Data for analysis:
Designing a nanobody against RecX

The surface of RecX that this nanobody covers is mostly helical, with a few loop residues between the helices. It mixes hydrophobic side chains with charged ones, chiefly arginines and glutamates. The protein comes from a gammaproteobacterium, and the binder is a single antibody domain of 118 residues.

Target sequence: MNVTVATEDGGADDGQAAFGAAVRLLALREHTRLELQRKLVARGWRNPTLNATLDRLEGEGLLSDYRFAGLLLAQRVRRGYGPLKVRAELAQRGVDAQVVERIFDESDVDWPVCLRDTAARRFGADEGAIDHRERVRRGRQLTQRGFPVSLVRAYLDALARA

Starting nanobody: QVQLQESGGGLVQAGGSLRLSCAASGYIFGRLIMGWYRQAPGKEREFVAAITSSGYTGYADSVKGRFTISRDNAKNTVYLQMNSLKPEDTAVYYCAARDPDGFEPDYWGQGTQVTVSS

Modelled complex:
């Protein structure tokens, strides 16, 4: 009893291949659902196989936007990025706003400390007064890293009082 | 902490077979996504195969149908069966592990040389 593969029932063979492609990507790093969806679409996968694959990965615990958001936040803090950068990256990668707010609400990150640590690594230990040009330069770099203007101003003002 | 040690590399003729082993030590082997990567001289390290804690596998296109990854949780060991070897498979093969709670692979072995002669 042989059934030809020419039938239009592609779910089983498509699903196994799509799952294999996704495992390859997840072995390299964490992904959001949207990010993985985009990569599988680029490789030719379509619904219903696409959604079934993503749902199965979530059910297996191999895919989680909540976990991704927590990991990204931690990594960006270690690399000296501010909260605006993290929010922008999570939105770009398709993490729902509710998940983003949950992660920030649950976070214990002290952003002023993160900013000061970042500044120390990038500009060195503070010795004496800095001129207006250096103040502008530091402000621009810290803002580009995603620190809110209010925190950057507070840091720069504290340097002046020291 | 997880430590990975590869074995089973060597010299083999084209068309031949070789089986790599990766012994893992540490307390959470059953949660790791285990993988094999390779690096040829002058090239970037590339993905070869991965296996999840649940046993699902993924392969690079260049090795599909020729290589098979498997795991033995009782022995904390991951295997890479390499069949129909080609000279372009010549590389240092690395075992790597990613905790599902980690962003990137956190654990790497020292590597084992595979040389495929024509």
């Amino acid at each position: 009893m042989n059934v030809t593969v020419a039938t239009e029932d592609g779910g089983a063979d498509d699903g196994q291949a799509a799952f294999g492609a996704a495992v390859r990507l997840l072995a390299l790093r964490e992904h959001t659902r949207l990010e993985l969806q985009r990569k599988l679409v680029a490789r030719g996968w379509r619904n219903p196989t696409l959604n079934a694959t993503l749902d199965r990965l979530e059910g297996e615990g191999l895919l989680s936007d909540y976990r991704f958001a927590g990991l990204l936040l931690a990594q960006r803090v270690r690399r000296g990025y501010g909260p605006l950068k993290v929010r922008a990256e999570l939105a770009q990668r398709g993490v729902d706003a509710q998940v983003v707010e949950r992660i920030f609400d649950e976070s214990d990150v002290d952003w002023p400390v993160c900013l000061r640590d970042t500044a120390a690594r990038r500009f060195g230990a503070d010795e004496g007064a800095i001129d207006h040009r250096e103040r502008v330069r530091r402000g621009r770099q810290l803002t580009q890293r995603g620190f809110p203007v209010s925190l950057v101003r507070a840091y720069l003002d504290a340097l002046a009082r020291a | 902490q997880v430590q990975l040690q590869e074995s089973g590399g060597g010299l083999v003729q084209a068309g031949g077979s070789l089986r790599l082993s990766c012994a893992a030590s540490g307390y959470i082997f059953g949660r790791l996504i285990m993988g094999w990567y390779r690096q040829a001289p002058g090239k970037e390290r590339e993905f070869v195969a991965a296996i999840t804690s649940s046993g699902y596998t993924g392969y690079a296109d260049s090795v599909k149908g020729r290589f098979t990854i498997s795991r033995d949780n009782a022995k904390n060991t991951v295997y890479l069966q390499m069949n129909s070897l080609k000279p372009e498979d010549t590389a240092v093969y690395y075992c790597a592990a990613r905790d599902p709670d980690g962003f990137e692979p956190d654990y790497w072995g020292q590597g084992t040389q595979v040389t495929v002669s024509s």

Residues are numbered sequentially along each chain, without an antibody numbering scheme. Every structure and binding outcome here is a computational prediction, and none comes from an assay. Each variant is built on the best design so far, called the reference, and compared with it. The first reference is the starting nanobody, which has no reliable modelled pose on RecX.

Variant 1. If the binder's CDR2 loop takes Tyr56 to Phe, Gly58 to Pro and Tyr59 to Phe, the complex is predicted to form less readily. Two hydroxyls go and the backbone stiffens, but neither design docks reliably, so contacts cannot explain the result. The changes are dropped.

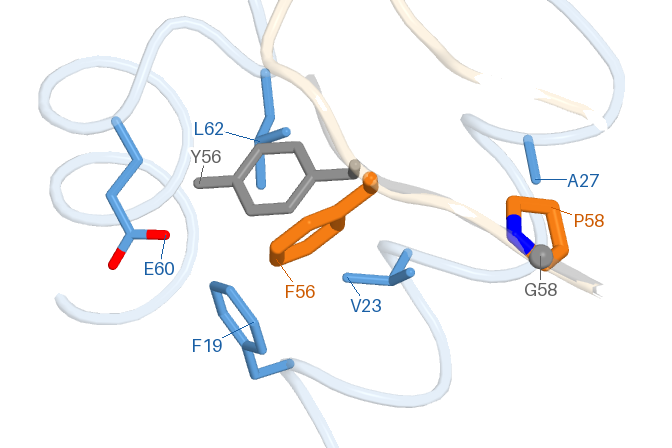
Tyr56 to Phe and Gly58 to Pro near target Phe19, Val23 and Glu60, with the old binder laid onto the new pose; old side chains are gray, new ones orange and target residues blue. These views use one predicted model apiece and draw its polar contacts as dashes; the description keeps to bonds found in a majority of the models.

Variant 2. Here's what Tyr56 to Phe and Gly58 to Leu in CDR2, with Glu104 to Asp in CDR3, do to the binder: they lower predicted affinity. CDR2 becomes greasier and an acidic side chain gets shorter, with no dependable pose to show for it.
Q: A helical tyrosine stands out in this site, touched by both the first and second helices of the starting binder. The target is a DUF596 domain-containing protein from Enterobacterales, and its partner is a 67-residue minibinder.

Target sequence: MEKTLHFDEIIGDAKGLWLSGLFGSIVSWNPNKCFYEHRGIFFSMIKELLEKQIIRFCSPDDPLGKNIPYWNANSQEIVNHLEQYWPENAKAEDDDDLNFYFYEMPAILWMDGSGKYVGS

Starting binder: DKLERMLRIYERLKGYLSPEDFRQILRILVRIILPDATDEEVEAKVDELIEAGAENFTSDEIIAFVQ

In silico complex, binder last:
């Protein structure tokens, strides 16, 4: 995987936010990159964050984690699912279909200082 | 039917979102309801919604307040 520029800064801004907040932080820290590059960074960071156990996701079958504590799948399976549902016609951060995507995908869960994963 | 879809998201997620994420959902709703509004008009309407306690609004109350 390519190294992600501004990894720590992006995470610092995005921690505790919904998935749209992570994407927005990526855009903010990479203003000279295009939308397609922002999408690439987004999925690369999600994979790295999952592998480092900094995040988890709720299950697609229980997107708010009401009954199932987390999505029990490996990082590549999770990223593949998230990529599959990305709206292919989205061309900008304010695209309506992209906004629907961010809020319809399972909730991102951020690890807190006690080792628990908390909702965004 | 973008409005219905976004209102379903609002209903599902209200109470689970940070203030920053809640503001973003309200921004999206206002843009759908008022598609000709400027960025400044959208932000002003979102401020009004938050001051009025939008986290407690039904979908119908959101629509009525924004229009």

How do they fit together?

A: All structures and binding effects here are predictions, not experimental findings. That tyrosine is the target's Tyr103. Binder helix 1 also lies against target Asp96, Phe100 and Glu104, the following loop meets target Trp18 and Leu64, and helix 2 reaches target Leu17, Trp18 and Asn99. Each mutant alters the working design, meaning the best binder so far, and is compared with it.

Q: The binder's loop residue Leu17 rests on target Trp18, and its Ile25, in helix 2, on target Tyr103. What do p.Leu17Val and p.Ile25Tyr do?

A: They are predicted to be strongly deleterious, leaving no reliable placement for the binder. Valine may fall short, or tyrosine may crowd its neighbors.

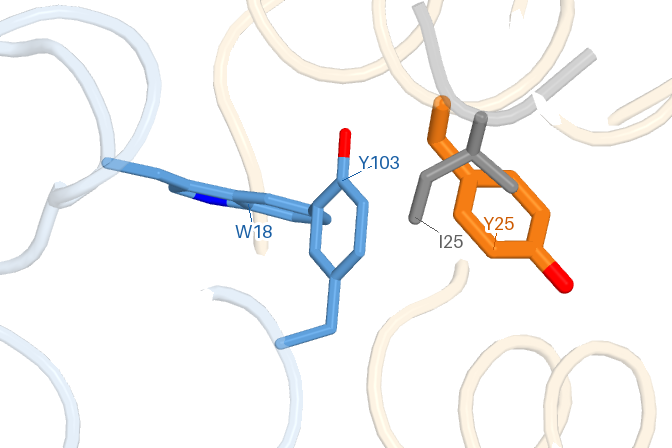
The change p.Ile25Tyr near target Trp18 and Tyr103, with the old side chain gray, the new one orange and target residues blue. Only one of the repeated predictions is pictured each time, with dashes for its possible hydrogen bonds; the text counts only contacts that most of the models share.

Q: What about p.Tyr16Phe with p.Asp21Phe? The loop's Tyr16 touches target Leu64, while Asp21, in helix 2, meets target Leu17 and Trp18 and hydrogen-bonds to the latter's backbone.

Your task: Which lines of the records above contain the word "complex"? Copy each of them.

Response to this exercise:
Modelled complex:
Variant 1. If the binder's CDR2 loop takes Tyr56 to Phe, Gly58 to Pro and Tyr59 to Phe, the complex is predicted to form less readily. Two hydroxyls go and the backbone stiffens, but neither design docks reliably, so contacts cannot explain the result. The changes are dropped.
In silico complex, binder last:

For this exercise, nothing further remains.